┌─ LISTED RECORDS
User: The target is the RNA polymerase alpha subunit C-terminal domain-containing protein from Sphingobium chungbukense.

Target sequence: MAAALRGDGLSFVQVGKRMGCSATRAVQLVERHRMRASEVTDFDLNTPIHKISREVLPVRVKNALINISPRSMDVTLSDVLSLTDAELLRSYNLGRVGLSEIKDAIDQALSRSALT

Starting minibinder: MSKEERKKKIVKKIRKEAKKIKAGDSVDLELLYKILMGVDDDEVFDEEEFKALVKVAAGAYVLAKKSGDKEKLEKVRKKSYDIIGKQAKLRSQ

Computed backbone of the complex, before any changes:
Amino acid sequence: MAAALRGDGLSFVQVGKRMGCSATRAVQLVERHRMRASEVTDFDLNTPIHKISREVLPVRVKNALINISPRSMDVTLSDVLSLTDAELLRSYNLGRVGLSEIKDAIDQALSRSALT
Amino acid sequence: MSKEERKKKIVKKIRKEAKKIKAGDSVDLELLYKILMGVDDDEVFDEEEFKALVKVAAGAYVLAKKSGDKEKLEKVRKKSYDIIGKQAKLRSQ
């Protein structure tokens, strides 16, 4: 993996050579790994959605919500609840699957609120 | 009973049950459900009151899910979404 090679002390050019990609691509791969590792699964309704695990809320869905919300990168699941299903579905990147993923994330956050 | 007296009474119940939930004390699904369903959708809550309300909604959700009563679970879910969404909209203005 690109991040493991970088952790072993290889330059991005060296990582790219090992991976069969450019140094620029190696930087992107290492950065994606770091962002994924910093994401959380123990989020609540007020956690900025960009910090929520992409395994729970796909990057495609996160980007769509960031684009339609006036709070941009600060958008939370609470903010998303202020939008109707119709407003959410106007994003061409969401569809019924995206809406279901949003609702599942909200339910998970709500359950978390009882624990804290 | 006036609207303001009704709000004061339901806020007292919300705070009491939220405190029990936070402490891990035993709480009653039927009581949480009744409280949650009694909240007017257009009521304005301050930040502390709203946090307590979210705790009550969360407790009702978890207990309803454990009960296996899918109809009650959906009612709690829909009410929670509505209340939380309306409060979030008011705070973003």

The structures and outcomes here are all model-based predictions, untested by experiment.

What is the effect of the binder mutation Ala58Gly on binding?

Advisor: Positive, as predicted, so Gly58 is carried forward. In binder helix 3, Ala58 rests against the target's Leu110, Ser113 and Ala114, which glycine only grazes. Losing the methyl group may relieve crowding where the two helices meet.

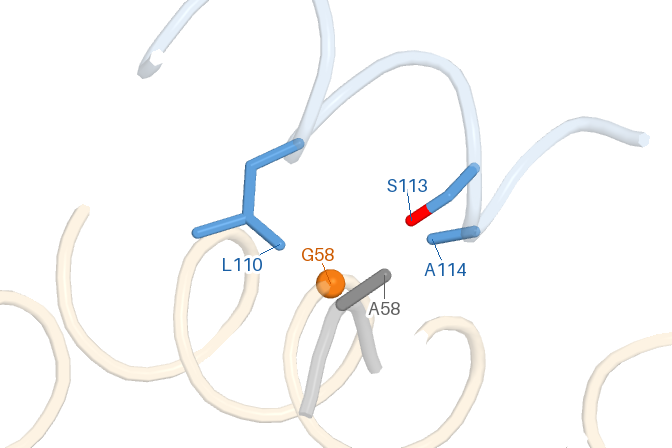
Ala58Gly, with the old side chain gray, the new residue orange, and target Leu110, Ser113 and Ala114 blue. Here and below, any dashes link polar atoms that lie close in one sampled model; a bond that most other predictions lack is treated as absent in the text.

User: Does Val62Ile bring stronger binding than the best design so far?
└─
_PROMPT_:
For this exercise, return the data above exactly and leave every picture out.

_RESPONSE BELOW_:
User: The target is the RNA polymerase alpha subunit C-terminal domain-containing protein from Sphingobium chungbukense.

Target sequence: MAAALRGDGLSFVQVGKRMGCSATRAVQLVERHRMRASEVTDFDLNTPIHKISREVLPVRVKNALINISPRSMDVTLSDVLSLTDAELLRSYNLGRVGLSEIKDAIDQALSRSALT

Starting minibinder: MSKEERKKKIVKKIRKEAKKIKAGDSVDLELLYKILMGVDDDEVFDEEEFKALVKVAAGAYVLAKKSGDKEKLEKVRKKSYDIIGKQAKLRSQ

Computed backbone of the complex, before any changes:
Amino acid sequence: MAAALRGDGLSFVQVGKRMGCSATRAVQLVERHRMRASEVTDFDLNTPIHKISREVLPVRVKNALINISPRSMDVTLSDVLSLTDAELLRSYNLGRVGLSEIKDAIDQALSRSALT
Amino acid sequence: MSKEERKKKIVKKIRKEAKKIKAGDSVDLELLYKILMGVDDDEVFDEEEFKALVKVAAGAYVLAKKSGDKEKLEKVRKKSYDIIGKQAKLRSQ
């Protein structure tokens, strides 16, 4: 993996050579790994959605919500609840699957609120 | 009973049950459900009151899910979404 090679002390050019990609691509791969590792699964309704695990809320869905919300990168699941299903579905990147993923994330956050 | 007296009474119940939930004390699904369903959708809550309300909604959700009563679970879910969404909209203005 690109991040493991970088952790072993290889330059991005060296990582790219090992991976069969450019140094620029190696930087992107290492950065994606770091962002994924910093994401959380123990989020609540007020956690900025960009910090929520992409395994729970796909990057495609996160980007769509960031684009339609006036709070941009600060958008939370609470903010998303202020939008109707119709407003959410106007994003061409969401569809019924995206809406279901949003609702599942909200339910998970709500359950978390009882624990804290 | 006036609207303001009704709000004061339901806020007292919300705070009491939220405190029990936070402490891990035993709480009653039927009581949480009744409280949650009694909240007017257009009521304005301050930040502390709203946090307590979210705790009550969360407790009702978890207990309803454990009960296996899918109809009650959906009612709690829909009410929670509505209340939380309306409060979030008011705070973003």

The structures and outcomes here are all model-based predictions, untested by experiment.

What is the effect of the binder mutation Ala58Gly on binding?

Advisor: Positive, as predicted, so Gly58 is carried forward. In binder helix 3, Ala58 rests against the target's Leu110, Ser113 and Ala114, which glycine only grazes. Losing the methyl group may relieve crowding where the two helices meet.

Ala58Gly, with the old side chain gray, the new residue orange, and target Leu110, Ser113 and Ala114 blue. Here and below, any dashes link polar atoms that lie close in one sampled model; a bond that most other predictions lack is treated as absent in the text.

User: Does Val62Ile bring stronger binding than the best design so far?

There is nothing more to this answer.